HERE IS THE VIKING MODEL:

Mowing

Yesterday I looked at the weather and saw five days of rain staring me in the face, starting today. So, yesterday, I thought, “Yikes” and headed up to Mother’s to mow. The weather conditions had been very good for growing and as I turned the corner, the word derelict passed through my mind. So began about six hours of grass cutting – an activity I am thinking of making a formal ritual with ice coolers and the blessing of the gas cans.

The grass was tall enough it was a little like a harvest. I went back and forth and round in circles . . . and Sydney walked behind me all the way.

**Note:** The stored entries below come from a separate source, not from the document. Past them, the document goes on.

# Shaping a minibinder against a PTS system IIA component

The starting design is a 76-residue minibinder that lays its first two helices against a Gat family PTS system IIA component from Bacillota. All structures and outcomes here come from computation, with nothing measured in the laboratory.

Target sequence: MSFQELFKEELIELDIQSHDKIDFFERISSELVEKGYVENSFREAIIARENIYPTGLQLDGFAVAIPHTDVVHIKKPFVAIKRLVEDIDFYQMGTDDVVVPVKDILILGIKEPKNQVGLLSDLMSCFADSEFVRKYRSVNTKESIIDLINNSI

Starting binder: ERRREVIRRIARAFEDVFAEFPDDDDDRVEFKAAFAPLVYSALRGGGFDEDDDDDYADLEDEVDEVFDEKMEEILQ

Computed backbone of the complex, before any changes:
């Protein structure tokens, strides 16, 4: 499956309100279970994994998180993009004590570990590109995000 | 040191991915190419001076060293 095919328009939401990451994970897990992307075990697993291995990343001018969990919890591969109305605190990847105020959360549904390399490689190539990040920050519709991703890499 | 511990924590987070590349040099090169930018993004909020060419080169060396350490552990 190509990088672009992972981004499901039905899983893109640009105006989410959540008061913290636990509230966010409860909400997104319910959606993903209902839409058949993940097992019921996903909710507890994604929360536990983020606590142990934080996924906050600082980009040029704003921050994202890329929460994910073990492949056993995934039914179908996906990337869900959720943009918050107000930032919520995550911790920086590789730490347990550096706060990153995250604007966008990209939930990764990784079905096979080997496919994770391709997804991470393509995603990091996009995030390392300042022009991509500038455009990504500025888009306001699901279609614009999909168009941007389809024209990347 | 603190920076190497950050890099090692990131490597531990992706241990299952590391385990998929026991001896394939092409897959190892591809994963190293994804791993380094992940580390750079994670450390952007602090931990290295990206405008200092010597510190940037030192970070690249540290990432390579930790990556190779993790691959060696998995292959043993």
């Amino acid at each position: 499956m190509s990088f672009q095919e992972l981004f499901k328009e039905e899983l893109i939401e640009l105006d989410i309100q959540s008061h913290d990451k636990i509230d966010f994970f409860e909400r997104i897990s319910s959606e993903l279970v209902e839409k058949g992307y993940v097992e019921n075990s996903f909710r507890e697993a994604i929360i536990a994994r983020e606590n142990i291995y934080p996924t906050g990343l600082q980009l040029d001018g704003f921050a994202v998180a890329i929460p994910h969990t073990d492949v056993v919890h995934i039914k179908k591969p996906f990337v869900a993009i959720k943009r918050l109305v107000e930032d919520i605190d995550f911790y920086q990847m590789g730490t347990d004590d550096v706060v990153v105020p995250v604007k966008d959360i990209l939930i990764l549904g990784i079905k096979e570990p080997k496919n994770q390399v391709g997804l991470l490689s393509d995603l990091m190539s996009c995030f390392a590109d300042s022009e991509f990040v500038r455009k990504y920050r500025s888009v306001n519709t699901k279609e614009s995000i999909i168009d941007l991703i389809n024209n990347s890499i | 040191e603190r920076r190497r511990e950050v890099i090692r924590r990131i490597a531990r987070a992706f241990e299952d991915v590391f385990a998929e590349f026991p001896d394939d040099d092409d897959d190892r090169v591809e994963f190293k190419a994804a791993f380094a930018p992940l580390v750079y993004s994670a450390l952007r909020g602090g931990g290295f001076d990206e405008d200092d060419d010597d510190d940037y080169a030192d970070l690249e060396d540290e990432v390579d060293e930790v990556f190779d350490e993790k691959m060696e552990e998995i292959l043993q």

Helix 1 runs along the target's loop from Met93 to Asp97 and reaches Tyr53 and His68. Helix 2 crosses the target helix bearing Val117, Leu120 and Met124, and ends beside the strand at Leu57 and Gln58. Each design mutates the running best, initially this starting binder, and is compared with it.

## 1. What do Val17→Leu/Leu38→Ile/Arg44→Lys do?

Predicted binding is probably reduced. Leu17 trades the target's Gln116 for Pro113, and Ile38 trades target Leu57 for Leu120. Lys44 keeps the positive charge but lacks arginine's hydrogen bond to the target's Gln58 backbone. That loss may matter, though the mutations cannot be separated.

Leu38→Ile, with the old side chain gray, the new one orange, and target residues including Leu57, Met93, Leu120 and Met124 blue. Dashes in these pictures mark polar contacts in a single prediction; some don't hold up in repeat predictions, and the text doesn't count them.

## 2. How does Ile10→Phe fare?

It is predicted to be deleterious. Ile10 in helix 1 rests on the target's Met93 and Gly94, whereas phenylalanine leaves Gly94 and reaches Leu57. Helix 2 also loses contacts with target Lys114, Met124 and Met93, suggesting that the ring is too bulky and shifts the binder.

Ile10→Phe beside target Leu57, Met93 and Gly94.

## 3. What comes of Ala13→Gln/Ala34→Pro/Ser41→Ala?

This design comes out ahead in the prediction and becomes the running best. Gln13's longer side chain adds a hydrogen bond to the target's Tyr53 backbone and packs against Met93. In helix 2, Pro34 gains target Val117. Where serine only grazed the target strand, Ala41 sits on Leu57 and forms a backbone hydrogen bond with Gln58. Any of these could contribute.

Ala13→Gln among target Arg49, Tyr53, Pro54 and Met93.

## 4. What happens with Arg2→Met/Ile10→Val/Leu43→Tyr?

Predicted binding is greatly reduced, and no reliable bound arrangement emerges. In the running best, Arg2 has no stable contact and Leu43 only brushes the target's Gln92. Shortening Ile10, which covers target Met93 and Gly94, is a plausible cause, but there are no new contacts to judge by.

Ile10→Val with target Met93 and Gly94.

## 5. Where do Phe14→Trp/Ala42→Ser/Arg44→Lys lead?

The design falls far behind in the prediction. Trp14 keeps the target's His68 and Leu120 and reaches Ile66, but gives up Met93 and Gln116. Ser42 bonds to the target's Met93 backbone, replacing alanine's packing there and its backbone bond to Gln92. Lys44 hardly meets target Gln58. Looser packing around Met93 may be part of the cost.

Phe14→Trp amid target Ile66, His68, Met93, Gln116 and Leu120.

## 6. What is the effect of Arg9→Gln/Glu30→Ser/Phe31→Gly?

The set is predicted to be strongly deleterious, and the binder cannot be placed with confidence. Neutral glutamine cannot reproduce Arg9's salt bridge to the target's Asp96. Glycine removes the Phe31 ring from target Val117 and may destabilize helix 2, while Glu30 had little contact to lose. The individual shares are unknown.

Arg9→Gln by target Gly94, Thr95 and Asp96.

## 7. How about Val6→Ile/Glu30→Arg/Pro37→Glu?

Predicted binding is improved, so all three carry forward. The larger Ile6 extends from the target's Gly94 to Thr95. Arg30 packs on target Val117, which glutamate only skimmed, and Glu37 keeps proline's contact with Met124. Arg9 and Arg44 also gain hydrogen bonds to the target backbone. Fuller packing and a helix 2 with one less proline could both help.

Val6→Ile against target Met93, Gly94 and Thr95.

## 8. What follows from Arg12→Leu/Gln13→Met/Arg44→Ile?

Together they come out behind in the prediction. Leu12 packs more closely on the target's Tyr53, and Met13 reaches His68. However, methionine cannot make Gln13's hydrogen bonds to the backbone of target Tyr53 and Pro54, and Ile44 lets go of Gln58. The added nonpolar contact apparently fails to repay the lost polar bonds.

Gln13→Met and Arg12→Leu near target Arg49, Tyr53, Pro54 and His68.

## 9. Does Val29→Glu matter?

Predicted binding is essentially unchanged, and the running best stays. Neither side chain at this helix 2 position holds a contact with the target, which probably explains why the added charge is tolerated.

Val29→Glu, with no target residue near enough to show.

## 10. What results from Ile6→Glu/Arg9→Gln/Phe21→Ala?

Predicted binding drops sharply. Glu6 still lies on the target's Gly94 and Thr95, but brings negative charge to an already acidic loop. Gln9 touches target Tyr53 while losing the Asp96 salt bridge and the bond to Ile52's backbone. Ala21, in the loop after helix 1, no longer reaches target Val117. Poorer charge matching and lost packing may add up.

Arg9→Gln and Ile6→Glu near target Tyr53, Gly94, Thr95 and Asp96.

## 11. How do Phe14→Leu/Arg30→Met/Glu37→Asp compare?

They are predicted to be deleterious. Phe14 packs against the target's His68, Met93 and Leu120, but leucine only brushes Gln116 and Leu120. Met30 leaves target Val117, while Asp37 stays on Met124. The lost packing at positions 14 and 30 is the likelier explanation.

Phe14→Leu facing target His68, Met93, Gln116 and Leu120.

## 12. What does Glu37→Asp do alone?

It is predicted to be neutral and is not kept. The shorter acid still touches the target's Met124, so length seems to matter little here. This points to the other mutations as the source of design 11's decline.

His feet were green  and I tried to get him to lie on a sleeping back in the shade where he could see me. But no, there he was, plodding behind. I don’t know if he thinks this sheep really needs directing or if his eyesight has failed to the point of needing to be close. We pulled into Wendy’s on the way home and I got him two Double Stackers; I went next door and got an 89 cent 5 layer beefy burrito. We got home at 8:30 pm just as it was getting fully dark. Sydney and I both lay down.

Now, today, which was supposed to be yesterday’s rainy tomorrow, is sunny for now and I am not complaining. I think I am going to go ride my scooter . . . as soon as the aspirin and tylenol kick in.